▶ _Action item_
Word for word, reproduce the listing that follows, excluding any pictures it contains.

▶ _Task material_
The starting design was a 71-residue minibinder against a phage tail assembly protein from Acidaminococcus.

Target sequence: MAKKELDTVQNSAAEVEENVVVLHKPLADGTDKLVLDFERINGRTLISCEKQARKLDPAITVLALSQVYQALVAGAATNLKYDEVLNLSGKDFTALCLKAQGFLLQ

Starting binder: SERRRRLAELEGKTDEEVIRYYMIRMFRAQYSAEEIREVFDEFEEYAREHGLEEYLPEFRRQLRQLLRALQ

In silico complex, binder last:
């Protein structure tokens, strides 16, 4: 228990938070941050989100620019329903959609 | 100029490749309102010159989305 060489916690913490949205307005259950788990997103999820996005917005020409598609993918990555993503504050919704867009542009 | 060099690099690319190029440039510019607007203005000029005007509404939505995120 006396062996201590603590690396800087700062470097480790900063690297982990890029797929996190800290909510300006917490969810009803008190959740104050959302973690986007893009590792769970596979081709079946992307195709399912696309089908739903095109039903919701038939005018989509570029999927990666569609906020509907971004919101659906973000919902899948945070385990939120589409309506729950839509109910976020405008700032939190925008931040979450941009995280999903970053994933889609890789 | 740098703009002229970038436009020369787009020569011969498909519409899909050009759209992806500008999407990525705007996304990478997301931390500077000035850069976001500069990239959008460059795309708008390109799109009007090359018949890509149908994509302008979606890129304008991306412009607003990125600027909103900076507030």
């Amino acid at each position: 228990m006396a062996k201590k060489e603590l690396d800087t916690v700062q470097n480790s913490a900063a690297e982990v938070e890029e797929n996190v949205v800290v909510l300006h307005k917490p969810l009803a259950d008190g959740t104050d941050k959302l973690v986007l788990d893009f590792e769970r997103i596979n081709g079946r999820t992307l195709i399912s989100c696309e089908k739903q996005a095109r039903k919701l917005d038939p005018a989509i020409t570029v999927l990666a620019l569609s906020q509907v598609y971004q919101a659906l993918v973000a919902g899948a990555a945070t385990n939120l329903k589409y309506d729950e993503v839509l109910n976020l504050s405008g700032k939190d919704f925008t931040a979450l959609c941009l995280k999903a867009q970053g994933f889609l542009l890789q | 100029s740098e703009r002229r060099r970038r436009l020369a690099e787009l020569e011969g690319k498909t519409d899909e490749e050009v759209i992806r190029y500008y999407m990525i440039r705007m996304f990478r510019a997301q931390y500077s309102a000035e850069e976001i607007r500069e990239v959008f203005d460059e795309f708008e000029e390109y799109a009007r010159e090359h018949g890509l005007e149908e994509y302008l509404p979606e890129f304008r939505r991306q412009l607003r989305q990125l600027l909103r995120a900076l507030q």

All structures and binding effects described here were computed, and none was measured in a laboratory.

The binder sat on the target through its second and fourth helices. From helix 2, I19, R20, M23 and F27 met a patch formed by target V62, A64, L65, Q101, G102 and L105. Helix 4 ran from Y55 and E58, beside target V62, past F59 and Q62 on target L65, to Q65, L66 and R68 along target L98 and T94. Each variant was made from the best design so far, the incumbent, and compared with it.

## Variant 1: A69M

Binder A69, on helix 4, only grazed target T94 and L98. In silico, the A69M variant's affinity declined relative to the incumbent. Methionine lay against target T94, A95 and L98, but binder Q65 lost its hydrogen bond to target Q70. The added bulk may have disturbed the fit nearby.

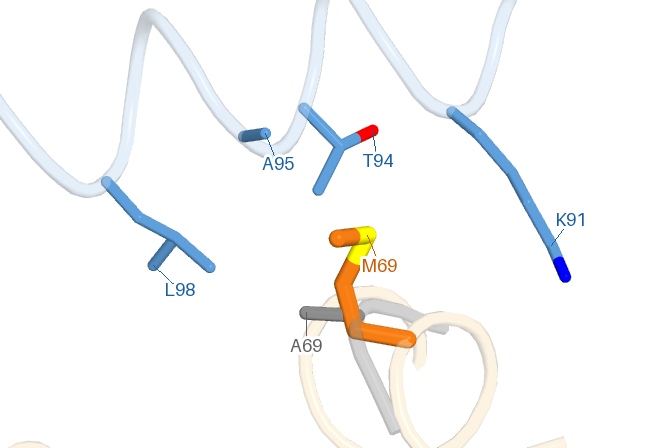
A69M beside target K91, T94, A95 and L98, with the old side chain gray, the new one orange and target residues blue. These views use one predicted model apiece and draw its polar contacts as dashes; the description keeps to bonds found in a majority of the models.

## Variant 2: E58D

▶ _Solution to this task_
The starting design was a 71-residue minibinder against a phage tail assembly protein from Acidaminococcus.

Target sequence: MAKKELDTVQNSAAEVEENVVVLHKPLADGTDKLVLDFERINGRTLISCEKQARKLDPAITVLALSQVYQALVAGAATNLKYDEVLNLSGKDFTALCLKAQGFLLQ

Starting binder: SERRRRLAELEGKTDEEVIRYYMIRMFRAQYSAEEIREVFDEFEEYAREHGLEEYLPEFRRQLRQLLRALQ

In silico complex, binder last:
């Protein structure tokens, strides 16, 4: 228990938070941050989100620019329903959609 | 100029490749309102010159989305 060489916690913490949205307005259950788990997103999820996005917005020409598609993918990555993503504050919704867009542009 | 060099690099690319190029440039510019607007203005000029005007509404939505995120 006396062996201590603590690396800087700062470097480790900063690297982990890029797929996190800290909510300006917490969810009803008190959740104050959302973690986007893009590792769970596979081709079946992307195709399912696309089908739903095109039903919701038939005018989509570029999927990666569609906020509907971004919101659906973000919902899948945070385990939120589409309506729950839509109910976020405008700032939190925008931040979450941009995280999903970053994933889609890789 | 740098703009002229970038436009020369787009020569011969498909519409899909050009759209992806500008999407990525705007996304990478997301931390500077000035850069976001500069990239959008460059795309708008390109799109009007090359018949890509149908994509302008979606890129304008991306412009607003990125600027909103900076507030």
């Amino acid at each position: 228990m006396a062996k201590k060489e603590l690396d800087t916690v700062q470097n480790s913490a900063a690297e982990v938070e890029e797929n996190v949205v800290v909510l300006h307005k917490p969810l009803a259950d008190g959740t104050d941050k959302l973690v986007l788990d893009f590792e769970r997103i596979n081709g079946r999820t992307l195709i399912s989100c696309e089908k739903q996005a095109r039903k919701l917005d038939p005018a989509i020409t570029v999927l990666a620019l569609s906020q509907v598609y971004q919101a659906l993918v973000a919902g899948a990555a945070t385990n939120l329903k589409y309506d729950e993503v839509l109910n976020l504050s405008g700032k939190d919704f925008t931040a979450l959609c941009l995280k999903a867009q970053g994933f889609l542009l890789q | 100029s740098e703009r002229r060099r970038r436009l020369a690099e787009l020569e011969g690319k498909t519409d899909e490749e050009v759209i992806r190029y500008y999407m990525i440039r705007m996304f990478r510019a997301q931390y500077s309102a000035e850069e976001i607007r500069e990239v959008f203005d460059e795309f708008e000029e390109y799109a009007r010159e090359h018949g890509l005007e149908e994509y302008l509404p979606e890129f304008r939505r991306q412009l607003r989305q990125l600027l909103r995120a900076l507030q």

All structures and binding effects described here were computed, and none was measured in a laboratory.

The binder sat on the target through its second and fourth helices. From helix 2, I19, R20, M23 and F27 met a patch formed by target V62, A64, L65, Q101, G102 and L105. Helix 4 ran from Y55 and E58, beside target V62, past F59 and Q62 on target L65, to Q65, L66 and R68 along target L98 and T94. Each variant was made from the best design so far, the incumbent, and compared with it.

## Variant 1: A69M

Binder A69, on helix 4, only grazed target T94 and L98. In silico, the A69M variant's affinity declined relative to the incumbent. Methionine lay against target T94, A95 and L98, but binder Q65 lost its hydrogen bond to target Q70. The added bulk may have disturbed the fit nearby.

A69M beside target K91, T94, A95 and L98, with the old side chain gray, the new one orange and target residues blue. These views use one predicted model apiece and draw its polar contacts as dashes; the description keeps to bonds found in a majority of the models.

## Variant 2: E58D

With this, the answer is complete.